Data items
.....

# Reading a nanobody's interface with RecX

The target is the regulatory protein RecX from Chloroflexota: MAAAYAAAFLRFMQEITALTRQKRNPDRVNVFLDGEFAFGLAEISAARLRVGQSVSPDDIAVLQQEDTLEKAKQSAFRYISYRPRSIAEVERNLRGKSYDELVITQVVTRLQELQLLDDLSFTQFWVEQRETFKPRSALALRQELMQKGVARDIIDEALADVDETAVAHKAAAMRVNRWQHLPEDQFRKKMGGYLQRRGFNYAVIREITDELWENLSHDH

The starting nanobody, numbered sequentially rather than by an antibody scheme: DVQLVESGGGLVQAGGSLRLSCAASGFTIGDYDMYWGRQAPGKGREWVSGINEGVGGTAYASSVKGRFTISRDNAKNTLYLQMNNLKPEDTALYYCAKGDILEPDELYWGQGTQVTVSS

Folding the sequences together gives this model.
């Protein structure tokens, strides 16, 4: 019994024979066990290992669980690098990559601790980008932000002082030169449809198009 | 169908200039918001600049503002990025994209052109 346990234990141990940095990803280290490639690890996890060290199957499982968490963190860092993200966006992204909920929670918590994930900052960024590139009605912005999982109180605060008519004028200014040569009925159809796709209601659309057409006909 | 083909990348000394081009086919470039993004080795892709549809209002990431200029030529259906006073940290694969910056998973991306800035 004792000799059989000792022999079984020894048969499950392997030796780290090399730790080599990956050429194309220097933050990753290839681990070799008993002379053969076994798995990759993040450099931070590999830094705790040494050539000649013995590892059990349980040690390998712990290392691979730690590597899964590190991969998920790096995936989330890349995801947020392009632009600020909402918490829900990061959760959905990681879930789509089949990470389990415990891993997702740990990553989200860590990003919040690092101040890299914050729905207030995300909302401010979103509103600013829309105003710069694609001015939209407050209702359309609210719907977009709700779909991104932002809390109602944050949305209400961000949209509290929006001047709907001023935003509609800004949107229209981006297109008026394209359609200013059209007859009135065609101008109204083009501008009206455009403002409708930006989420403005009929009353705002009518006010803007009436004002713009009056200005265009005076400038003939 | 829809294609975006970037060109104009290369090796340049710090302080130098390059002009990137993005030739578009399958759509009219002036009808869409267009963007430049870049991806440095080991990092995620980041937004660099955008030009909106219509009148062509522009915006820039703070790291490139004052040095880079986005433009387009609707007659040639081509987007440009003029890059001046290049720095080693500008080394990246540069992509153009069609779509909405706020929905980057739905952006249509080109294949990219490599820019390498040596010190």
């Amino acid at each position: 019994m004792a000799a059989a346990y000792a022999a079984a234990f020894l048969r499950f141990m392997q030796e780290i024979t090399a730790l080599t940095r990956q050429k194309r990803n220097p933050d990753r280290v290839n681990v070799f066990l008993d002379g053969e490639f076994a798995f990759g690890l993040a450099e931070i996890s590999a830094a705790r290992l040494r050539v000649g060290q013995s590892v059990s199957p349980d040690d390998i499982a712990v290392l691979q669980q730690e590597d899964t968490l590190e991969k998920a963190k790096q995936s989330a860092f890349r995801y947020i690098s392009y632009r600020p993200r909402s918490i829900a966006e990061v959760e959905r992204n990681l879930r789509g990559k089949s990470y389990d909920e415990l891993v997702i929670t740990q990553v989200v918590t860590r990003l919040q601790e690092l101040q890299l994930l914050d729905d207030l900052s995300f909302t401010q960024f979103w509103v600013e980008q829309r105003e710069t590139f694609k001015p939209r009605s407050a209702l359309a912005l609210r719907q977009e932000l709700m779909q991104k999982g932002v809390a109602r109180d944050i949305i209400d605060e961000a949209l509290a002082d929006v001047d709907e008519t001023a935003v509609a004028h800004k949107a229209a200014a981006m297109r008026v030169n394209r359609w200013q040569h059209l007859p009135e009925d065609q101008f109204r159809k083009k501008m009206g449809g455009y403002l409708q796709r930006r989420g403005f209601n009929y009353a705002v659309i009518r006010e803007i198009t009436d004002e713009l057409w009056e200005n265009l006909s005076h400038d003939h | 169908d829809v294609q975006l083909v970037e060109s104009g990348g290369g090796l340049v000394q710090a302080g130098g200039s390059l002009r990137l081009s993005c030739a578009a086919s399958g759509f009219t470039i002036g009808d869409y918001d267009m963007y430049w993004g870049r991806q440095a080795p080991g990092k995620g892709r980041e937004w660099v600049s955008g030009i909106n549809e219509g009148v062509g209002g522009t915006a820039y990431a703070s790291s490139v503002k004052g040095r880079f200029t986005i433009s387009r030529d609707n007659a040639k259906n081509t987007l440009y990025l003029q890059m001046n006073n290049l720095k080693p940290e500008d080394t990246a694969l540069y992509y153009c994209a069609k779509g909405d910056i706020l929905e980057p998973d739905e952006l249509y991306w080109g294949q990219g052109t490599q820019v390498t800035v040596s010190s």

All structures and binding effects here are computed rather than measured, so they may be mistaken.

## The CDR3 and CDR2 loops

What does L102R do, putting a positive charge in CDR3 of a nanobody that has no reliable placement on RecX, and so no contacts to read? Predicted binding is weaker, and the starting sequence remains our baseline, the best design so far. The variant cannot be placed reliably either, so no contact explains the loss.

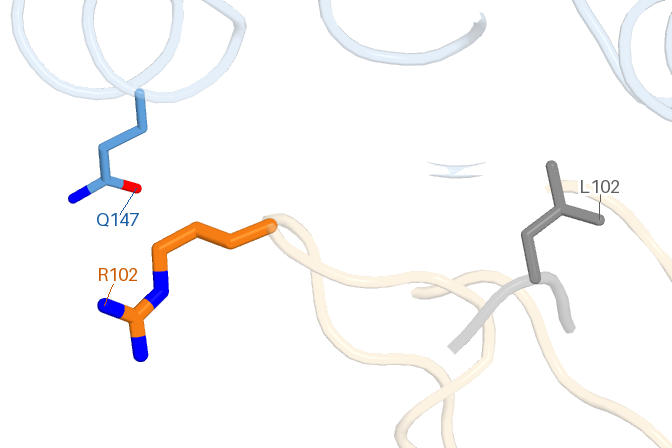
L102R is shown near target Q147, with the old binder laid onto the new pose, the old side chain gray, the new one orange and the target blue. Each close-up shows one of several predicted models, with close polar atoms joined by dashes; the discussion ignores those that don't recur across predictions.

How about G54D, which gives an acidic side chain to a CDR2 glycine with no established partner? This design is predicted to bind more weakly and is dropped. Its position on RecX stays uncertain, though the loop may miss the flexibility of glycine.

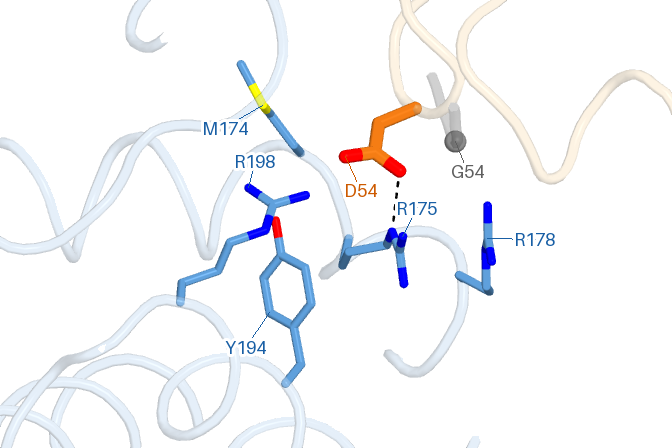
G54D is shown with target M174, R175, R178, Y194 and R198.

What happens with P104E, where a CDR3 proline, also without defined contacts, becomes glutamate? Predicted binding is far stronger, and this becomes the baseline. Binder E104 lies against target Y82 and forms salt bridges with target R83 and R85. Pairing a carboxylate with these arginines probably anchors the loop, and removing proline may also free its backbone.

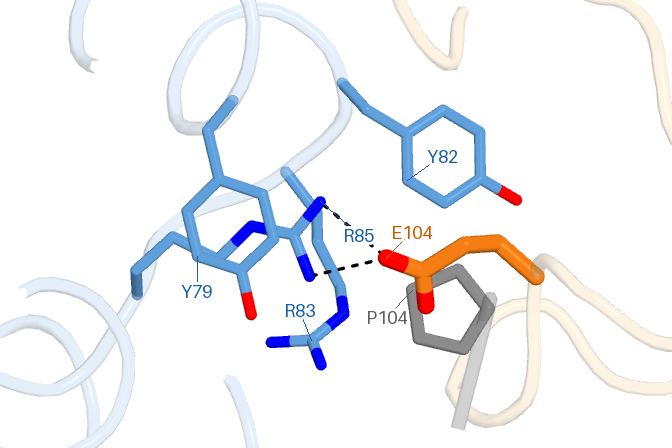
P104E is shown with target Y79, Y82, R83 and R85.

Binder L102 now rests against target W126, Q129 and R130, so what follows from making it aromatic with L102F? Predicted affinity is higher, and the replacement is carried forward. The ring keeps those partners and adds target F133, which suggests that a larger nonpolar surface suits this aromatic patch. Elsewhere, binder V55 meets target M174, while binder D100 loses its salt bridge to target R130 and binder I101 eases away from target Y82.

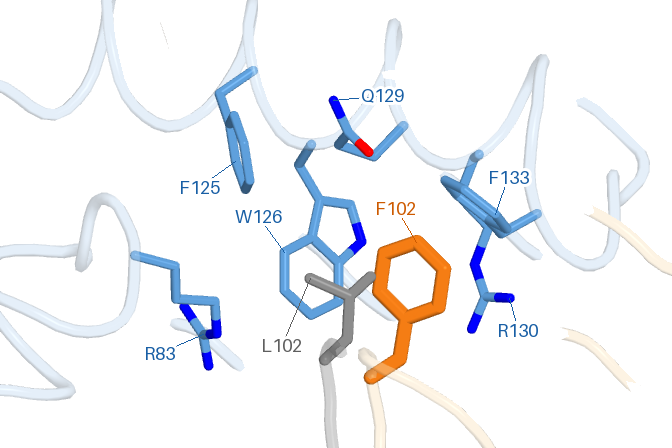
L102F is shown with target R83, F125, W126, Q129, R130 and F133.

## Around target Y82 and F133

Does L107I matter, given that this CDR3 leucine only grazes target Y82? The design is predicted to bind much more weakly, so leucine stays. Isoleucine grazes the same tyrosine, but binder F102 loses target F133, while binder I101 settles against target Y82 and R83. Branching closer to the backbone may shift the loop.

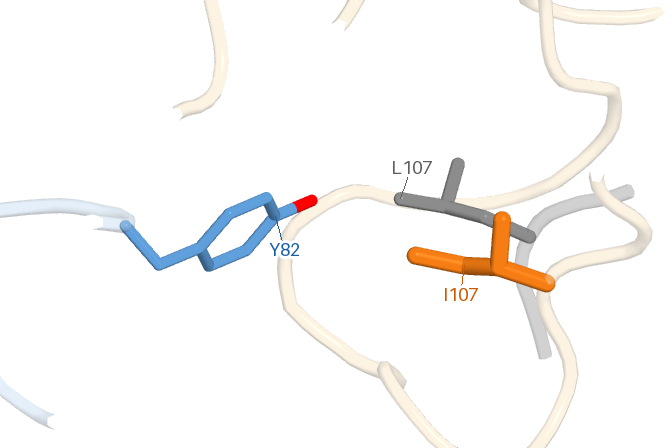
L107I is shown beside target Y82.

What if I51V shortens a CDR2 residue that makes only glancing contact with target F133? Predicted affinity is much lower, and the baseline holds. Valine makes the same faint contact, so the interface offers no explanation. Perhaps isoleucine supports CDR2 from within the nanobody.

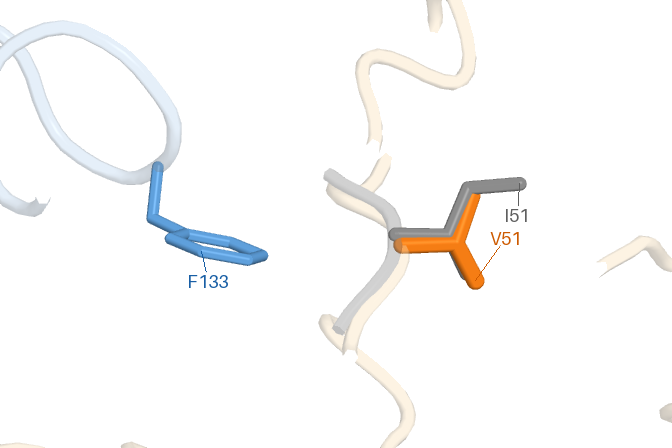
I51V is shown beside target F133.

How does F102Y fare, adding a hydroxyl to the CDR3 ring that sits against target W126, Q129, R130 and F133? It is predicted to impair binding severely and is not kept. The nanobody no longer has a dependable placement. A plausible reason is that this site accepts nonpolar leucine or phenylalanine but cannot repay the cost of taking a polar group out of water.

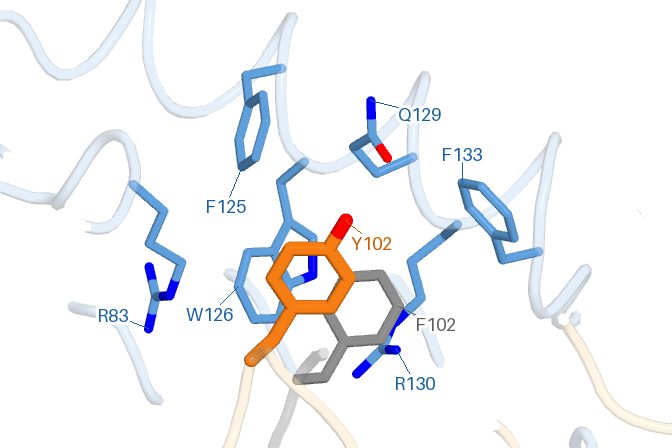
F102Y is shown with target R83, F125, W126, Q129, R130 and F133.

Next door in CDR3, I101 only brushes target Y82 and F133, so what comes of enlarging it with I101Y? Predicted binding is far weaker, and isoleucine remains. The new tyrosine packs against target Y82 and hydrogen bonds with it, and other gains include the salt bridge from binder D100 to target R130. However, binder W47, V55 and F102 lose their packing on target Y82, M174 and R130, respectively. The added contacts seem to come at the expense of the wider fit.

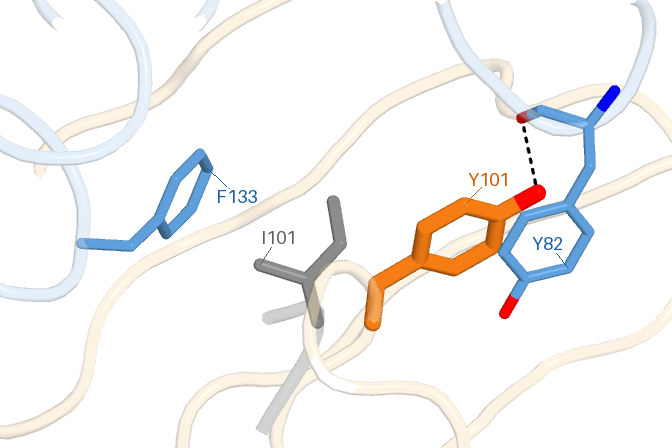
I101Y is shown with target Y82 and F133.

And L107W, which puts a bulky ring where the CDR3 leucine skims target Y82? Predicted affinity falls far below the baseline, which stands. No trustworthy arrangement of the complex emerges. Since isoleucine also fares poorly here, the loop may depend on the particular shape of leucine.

.....

_Required action_
As listed above, the lines from the line with "The target is" to the line with "The starting nanobody, numbered" are to be echoed exactly, with both ends included and nothing added.

_Answer box_
The target is the regulatory protein RecX from Chloroflexota: MAAAYAAAFLRFMQEITALTRQKRNPDRVNVFLDGEFAFGLAEISAARLRVGQSVSPDDIAVLQQEDTLEKAKQSAFRYISYRPRSIAEVERNLRGKSYDELVITQVVTRLQELQLLDDLSFTQFWVEQRETFKPRSALALRQELMQKGVARDIIDEALADVDETAVAHKAAAMRVNRWQHLPEDQFRKKMGGYLQRRGFNYAVIREITDELWENLSHDH

The starting nanobody, numbered sequentially rather than by an antibody scheme: DVQLVESGGGLVQAGGSLRLSCAASGFTIGDYDMYWGRQAPGKGREWVSGINEGVGGTAYASSVKGRFTISRDNAKNTLYLQMNNLKPEDTALYYCAKGDILEPDELYWGQGTQVTVSS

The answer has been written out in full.